[Records provided]
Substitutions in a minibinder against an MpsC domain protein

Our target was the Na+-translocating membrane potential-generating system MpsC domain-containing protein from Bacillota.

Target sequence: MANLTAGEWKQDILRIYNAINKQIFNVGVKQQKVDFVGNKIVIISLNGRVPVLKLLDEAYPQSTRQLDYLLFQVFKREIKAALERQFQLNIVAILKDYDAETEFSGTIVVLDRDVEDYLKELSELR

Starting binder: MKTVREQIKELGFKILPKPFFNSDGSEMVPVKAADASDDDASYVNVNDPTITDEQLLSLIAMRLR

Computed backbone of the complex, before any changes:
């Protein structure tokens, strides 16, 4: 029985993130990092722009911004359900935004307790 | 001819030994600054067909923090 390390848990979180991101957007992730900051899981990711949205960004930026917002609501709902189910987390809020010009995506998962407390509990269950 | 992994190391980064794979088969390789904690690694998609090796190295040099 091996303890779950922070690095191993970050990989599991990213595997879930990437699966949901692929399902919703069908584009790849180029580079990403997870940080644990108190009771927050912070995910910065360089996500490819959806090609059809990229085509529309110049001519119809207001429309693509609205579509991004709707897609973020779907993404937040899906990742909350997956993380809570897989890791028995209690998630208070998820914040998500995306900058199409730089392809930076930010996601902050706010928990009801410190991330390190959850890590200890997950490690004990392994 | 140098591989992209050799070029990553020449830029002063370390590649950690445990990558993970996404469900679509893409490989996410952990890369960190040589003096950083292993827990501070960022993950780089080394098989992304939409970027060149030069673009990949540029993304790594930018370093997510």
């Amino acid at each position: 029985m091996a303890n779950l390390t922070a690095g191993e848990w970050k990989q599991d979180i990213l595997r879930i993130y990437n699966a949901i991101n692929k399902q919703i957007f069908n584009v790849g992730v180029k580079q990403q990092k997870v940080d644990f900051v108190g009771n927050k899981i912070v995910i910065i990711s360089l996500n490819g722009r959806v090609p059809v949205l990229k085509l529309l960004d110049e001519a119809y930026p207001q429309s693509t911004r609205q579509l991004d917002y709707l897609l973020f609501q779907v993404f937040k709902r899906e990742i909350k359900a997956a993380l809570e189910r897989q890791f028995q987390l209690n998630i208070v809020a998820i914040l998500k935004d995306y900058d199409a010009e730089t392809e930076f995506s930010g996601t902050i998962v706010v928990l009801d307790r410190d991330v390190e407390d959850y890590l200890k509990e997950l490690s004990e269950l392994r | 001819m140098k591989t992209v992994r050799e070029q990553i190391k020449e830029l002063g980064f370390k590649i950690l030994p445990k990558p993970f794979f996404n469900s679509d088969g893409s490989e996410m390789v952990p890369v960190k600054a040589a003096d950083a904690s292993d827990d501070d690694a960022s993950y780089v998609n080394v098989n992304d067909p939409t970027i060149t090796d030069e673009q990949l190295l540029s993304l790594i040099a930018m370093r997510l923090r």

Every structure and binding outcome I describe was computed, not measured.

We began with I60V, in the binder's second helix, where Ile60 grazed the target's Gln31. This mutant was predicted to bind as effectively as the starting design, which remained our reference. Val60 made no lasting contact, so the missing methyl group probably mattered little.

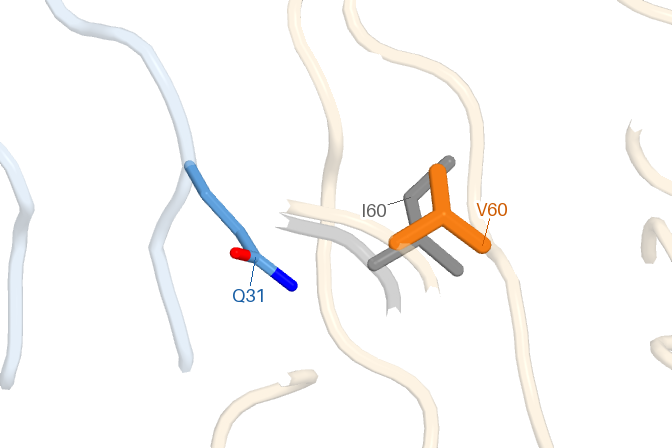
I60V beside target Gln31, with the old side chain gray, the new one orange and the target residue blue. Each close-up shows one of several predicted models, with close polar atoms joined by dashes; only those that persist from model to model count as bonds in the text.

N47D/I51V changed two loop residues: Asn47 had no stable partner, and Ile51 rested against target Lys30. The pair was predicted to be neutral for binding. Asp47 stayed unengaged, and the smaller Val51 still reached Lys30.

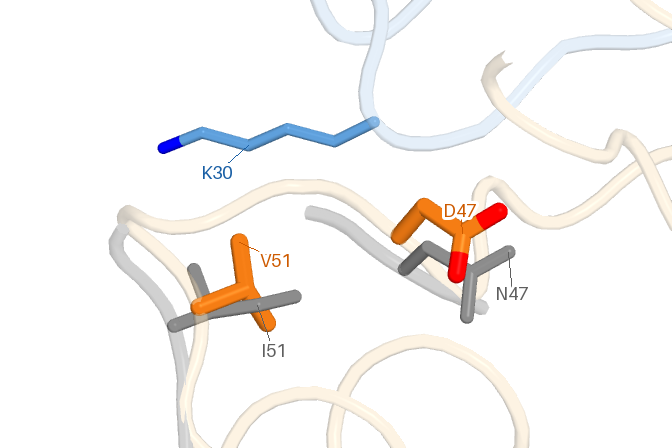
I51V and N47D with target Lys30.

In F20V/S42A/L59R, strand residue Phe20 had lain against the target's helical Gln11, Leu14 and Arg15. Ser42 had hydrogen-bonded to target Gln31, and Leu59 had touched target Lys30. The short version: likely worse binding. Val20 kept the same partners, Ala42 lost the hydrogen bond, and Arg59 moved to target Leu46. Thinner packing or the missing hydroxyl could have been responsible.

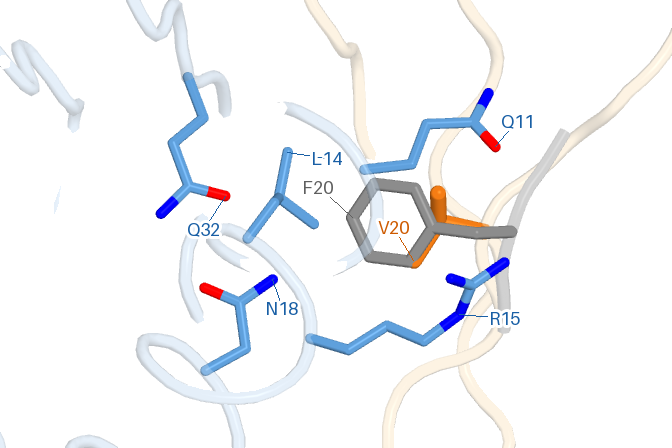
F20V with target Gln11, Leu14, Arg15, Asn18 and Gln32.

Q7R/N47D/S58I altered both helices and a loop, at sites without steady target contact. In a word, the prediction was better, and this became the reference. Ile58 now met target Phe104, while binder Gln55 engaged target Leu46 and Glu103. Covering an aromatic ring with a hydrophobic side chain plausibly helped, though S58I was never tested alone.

[Problem details] The answer must be every line from the records above that contains "side".

[Answer space]
I60V beside target Gln31, with the old side chain gray, the new one orange and the target residue blue. Each close-up shows one of several predicted models, with close polar atoms joined by dashes; only those that persist from model to model count as bonds in the text.
Q7R/N47D/S58I altered both helices and a loop, at sites without steady target contact. In a word, the prediction was better, and this became the reference. Ile58 now met target Phe104, while binder Gln55 engaged target Leu46 and Glu103. Covering an aromatic ring with a hydrophobic side chain plausibly helped, though S58I was never tested alone.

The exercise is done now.